Guardando la storia con gli occhi di Dio, dall’alto, potremmo insomma pensare che l’elemento più importante è il perimetro generale: tanti eravamo nel 1990, e tanti siamo trentaquattro anni dopo. Tuttavia, per tenere nel nostro quadro un altro parametro fondamentale, dobbiamo provare a capire quante sono le unità abitative, le case disponibili, in questo periodo di tempo. I dati pubblici forniti dall’Agenzia delle Entrate, partono dal 2006. In quell’anno, dalle dichiarazioni dei redditi che riguardano le proprietà immobiliari di Milano, risultavano circa 750 mila unità immobiliari residenziali, mentre nel 2022 ne risultano 820 mila. Siamo di fronte a un aumento delle case disponibili di circa il 10%, mentre nello stesso periodo la popolazione residente cresce da un milione e 300 mila a un milione e 400 mila abbondante. Un aumento sostanzialmente analogo e anzi lievemente più contenuto, in termini percentuali. Quindi, proprio in uno dei periodi di massima crescita dei valori immobiliari, le proporzioni tra residenti e case disponibili sembrano non variare. Il dato parrebbe così contraddire i fondamenti della legge della domanda e dell’offerta, ma questo è vero solo a una sguardo superficiale, perché non considera un elemento decisivo, una tendenza socio-demografica che diventa immediatamente un fattore di mercato: il numero di persone che vivono da sole.
Il costante aumento dell’incidenza statistica di persone che vivono e risiedono sole, è evidentemente un acceleratore del processo di scarsità di abitazioni. Non sappiamo esattamente quanti restano per varia ragione soli, sole, continuando a vivere dove abitavano prima; quanti invece arrivano per stare soli e tali restano in un tempo più o meno lungo; quanti si trovano soli, o decidono di “singlezzarsi”, e devono trovare una nuova casa. Tuttavia, abbiamo una certezza: quante più persone risiedono da sole, tanto meno la crescita demografica assoluta diventa rilevante per la pressione sui prezzi dell’immobiliare. Perché, evidentemente, le case disponibili sono meno, quanto più sono occupate da singoli.
Certo è che i numeri sono impressionanti: nel 1990 le famiglie “senza nucleo” – così la scienza statistica definisce i single di ogni tipo e natura – erano il 32% del totale, delle famiglie milanesi. Dieci anni dopo sono il 37,3%, mentre nel 2011 sono il 44,7%. Nel 2021 arrivano al 47%, e inizio a 2024 costituiscono addirittura uno sbalorditivo 56,7%. Circa 440 mila persona risultano residenti soli, che significa che la maggioranza delle unità abitative di Milano sono appunto abitate da una persona sola, in un contesto di costante aumento della pressione demografica e abitativa su una città finita, per definizione.

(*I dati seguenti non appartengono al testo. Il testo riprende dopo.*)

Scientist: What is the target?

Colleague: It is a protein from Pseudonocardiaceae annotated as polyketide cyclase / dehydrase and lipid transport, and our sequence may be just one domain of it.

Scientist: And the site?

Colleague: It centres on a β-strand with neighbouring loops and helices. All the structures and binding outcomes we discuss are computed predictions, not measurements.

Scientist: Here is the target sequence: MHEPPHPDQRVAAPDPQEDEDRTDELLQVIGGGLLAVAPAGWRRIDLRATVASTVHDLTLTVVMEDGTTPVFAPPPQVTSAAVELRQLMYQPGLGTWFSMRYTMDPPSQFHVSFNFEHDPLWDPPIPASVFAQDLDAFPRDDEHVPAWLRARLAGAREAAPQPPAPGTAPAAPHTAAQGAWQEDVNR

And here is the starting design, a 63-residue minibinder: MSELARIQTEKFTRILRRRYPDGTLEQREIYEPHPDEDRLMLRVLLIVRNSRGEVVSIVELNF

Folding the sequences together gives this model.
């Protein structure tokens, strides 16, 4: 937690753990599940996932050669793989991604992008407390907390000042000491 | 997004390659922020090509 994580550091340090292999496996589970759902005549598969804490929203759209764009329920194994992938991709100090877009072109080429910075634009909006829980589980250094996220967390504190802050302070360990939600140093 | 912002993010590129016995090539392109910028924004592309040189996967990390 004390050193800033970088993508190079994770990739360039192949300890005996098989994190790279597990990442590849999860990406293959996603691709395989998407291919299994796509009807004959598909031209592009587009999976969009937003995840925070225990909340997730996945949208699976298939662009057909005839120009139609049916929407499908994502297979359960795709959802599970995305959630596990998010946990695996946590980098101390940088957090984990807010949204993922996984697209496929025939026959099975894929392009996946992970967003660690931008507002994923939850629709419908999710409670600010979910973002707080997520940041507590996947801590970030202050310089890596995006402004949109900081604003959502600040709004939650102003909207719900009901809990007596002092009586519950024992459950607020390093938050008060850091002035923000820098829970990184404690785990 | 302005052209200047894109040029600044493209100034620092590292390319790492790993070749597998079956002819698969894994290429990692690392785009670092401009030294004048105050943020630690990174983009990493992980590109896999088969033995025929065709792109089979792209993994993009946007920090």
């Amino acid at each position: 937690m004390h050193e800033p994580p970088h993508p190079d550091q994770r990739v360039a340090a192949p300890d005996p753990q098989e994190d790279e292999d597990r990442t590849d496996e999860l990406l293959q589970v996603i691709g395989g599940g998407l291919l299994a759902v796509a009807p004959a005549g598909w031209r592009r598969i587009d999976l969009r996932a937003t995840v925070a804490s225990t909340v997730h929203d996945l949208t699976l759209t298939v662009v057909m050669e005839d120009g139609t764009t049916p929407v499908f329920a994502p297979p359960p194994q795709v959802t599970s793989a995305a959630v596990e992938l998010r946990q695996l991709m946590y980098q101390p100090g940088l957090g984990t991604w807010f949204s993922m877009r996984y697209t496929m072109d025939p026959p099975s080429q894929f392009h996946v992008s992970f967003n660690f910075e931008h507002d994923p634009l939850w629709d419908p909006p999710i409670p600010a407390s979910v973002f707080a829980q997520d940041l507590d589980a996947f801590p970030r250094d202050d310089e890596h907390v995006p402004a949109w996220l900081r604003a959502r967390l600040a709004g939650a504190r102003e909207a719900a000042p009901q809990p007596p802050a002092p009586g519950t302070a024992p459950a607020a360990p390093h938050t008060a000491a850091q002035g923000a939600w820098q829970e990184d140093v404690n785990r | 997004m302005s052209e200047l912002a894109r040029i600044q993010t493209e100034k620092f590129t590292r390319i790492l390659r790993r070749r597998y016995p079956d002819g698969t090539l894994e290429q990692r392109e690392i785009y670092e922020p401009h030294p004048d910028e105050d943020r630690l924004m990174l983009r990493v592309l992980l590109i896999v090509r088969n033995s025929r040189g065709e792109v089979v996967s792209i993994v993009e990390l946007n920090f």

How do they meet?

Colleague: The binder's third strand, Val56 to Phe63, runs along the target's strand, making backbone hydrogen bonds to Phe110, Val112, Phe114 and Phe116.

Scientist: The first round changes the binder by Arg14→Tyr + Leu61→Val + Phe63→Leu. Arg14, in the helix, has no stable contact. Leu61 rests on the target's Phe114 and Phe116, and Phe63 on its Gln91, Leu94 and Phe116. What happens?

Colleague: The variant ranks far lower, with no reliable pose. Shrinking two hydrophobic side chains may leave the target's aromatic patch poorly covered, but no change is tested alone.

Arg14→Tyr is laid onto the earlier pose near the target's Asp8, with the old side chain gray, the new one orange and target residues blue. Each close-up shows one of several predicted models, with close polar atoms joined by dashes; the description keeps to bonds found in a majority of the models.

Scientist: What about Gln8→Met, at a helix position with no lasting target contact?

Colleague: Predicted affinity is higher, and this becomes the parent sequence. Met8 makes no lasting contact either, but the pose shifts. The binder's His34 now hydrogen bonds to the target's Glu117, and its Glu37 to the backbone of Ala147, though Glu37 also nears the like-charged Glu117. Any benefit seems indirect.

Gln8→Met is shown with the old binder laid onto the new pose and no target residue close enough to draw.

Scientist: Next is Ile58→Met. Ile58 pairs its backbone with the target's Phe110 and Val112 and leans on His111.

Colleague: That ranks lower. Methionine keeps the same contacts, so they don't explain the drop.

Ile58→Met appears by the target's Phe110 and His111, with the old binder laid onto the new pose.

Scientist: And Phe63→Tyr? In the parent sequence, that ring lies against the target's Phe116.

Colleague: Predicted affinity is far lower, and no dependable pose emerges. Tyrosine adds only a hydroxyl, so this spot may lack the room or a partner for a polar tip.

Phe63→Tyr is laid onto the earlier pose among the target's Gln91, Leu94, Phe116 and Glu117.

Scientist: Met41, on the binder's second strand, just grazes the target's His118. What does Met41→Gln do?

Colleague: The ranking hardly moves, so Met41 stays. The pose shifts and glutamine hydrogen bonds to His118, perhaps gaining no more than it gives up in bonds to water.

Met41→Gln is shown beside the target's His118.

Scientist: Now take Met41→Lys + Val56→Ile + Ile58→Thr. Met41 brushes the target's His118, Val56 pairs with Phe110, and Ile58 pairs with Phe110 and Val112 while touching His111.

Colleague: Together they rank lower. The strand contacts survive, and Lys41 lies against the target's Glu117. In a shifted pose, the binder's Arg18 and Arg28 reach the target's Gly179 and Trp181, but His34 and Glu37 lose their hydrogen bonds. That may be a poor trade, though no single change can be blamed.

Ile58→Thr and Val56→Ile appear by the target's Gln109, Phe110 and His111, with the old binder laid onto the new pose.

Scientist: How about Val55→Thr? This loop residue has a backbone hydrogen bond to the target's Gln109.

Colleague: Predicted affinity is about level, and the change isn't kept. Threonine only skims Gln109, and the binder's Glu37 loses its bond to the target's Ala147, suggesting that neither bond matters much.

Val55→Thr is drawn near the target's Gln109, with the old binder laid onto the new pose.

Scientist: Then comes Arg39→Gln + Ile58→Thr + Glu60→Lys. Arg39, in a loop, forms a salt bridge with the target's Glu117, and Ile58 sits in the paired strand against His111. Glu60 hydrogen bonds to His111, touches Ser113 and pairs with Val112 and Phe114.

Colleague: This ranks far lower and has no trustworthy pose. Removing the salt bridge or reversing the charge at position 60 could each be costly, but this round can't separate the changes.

È una fotografia che viene sempre ignorata nell’album di famiglia della città, eppure è molto importante per capire cosa stiamo diventando, e per ragionare su come progettare la città di domani, e una società giusta e inclusiva. Del resto, tra quanti sono costantemente ignorati, eppure sono fondamentali alla comprensione di ciò che succede, ci sono molti soggetti sociali: gli abitanti non residenti, come gli studenti, gli stranieri, i pendolari che fanno la città, e molti altri umani che costruiscono Milano. Un po’ alla volta, li incontreremo tutti e tutte.